• [Task objective]: Write the entries out exactly, with the final line being the one containing "The target was".

• [Given information]:
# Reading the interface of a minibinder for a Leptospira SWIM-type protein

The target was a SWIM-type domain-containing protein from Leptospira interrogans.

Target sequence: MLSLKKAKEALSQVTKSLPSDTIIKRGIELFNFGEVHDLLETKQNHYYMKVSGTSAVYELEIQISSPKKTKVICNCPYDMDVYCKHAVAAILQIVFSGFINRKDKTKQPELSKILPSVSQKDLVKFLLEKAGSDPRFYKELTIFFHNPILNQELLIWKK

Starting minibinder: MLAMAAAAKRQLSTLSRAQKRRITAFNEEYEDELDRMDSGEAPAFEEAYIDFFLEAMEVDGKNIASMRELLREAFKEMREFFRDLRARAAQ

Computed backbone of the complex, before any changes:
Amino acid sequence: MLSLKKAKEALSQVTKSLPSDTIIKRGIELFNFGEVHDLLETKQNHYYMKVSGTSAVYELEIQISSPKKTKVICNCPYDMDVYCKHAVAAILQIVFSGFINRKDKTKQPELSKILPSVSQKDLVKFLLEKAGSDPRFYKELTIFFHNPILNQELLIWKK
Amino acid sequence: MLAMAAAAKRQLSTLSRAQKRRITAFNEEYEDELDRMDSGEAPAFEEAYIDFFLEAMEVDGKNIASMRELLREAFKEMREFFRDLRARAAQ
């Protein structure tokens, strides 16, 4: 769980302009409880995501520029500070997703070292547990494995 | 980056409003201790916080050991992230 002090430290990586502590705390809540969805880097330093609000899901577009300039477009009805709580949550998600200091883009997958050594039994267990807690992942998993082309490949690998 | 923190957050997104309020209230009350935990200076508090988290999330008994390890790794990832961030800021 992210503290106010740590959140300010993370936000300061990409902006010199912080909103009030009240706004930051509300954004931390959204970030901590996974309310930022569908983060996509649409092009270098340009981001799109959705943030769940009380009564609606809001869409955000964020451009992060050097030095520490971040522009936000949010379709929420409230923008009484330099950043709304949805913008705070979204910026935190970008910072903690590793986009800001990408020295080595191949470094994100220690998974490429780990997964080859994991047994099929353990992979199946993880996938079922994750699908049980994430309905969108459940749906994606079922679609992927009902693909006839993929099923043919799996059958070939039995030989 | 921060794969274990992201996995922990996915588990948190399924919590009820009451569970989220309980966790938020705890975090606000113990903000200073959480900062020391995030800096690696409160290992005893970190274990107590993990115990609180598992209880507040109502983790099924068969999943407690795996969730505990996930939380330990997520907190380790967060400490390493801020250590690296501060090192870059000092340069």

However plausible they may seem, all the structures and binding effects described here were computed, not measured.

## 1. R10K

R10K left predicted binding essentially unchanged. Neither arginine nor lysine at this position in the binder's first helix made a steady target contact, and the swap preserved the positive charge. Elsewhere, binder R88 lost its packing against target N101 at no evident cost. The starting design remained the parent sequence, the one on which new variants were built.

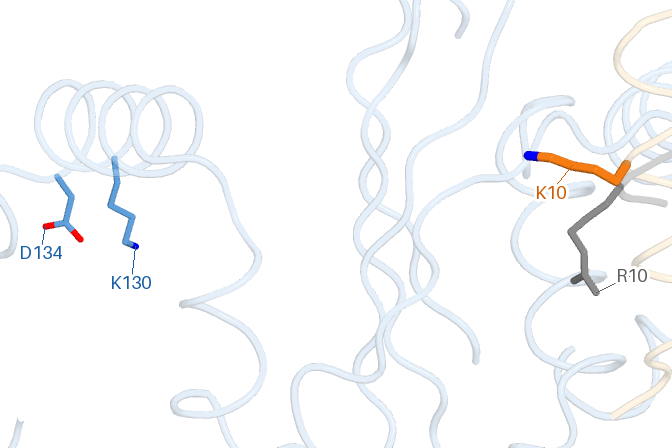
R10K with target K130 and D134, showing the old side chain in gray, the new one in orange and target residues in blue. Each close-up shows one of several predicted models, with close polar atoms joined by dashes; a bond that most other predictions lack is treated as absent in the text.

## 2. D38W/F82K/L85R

• [Response to the task]:
# Reading the interface of a minibinder for a Leptospira SWIM-type protein

The target was a SWIM-type domain-containing protein from Leptospira interrogans.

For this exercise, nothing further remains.